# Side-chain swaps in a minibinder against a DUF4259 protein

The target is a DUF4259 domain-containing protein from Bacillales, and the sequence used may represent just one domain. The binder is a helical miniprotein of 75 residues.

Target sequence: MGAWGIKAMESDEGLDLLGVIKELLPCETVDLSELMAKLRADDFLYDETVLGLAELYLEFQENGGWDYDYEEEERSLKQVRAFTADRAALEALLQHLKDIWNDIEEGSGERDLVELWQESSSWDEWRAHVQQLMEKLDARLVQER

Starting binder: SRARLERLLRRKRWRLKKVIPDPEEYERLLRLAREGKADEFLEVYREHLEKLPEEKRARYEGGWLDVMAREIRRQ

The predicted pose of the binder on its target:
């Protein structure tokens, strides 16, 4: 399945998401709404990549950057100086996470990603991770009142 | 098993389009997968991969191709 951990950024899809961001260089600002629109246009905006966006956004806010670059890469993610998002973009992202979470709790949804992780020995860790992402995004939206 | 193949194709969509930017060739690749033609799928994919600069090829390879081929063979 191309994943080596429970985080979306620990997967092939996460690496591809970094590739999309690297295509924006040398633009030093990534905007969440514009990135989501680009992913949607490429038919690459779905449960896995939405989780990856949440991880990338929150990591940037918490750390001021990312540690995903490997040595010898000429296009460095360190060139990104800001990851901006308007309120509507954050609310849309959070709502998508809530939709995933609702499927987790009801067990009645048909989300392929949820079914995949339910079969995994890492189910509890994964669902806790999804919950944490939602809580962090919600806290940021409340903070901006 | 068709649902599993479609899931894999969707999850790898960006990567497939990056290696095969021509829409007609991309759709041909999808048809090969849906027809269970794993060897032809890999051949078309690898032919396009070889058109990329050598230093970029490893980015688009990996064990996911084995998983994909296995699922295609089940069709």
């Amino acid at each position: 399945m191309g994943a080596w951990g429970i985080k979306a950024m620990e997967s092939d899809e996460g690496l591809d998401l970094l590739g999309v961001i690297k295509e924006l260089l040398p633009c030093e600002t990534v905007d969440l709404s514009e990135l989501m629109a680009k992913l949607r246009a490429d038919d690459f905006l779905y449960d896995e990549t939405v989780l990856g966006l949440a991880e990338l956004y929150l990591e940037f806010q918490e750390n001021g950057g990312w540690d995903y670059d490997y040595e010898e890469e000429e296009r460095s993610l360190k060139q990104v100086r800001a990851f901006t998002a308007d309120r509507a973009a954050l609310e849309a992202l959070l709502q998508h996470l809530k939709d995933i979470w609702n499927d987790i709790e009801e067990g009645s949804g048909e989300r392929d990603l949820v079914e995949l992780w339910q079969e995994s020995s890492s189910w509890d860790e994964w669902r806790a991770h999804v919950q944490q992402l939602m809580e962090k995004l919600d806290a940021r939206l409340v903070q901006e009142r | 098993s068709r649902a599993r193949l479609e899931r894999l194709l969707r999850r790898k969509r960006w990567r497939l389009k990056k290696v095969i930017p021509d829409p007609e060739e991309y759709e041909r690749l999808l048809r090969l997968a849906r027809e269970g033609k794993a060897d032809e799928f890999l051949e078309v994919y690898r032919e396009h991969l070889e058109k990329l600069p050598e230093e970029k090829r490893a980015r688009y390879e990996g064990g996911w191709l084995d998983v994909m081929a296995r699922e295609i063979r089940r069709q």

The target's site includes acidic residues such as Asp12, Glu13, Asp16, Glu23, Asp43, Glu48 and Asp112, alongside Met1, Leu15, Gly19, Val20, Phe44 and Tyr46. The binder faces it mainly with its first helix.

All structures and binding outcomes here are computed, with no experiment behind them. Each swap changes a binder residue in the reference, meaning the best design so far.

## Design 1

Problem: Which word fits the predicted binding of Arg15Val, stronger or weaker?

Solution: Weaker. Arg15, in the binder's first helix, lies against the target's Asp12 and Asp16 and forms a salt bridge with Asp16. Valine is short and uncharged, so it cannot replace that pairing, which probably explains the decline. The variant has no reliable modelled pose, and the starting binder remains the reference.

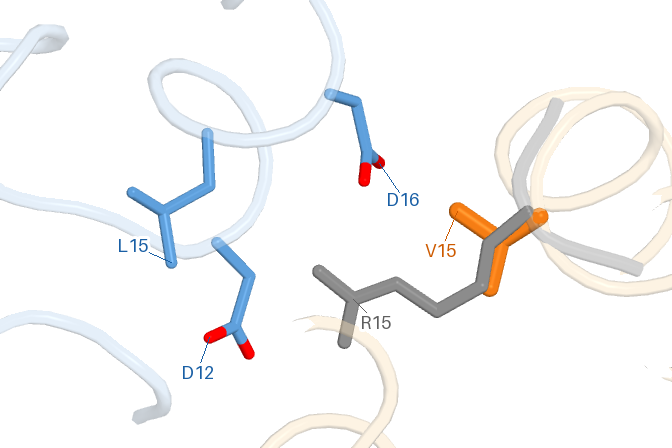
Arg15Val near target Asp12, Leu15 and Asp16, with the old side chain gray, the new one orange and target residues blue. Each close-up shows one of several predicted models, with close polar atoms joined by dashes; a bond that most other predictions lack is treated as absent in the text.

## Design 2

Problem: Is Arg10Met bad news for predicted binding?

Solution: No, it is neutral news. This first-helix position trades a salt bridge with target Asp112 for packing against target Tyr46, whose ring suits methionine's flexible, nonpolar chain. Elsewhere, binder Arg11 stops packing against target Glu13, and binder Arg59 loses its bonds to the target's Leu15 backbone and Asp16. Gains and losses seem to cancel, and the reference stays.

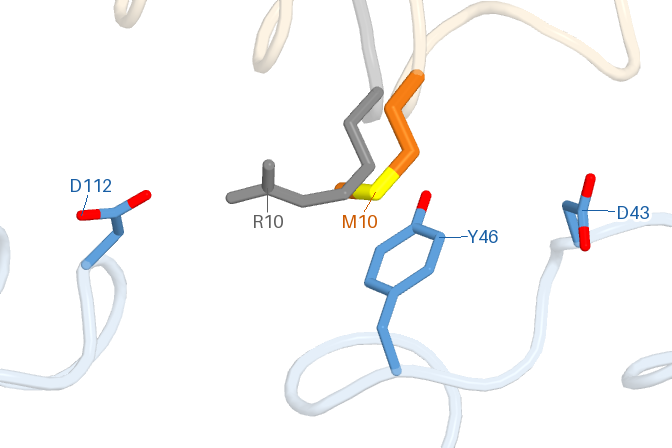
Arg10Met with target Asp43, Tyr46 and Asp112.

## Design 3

* _What to produce_:
Answer with a single number: how many lines in the data above have the string "Problem" in them?

* _Response_:
2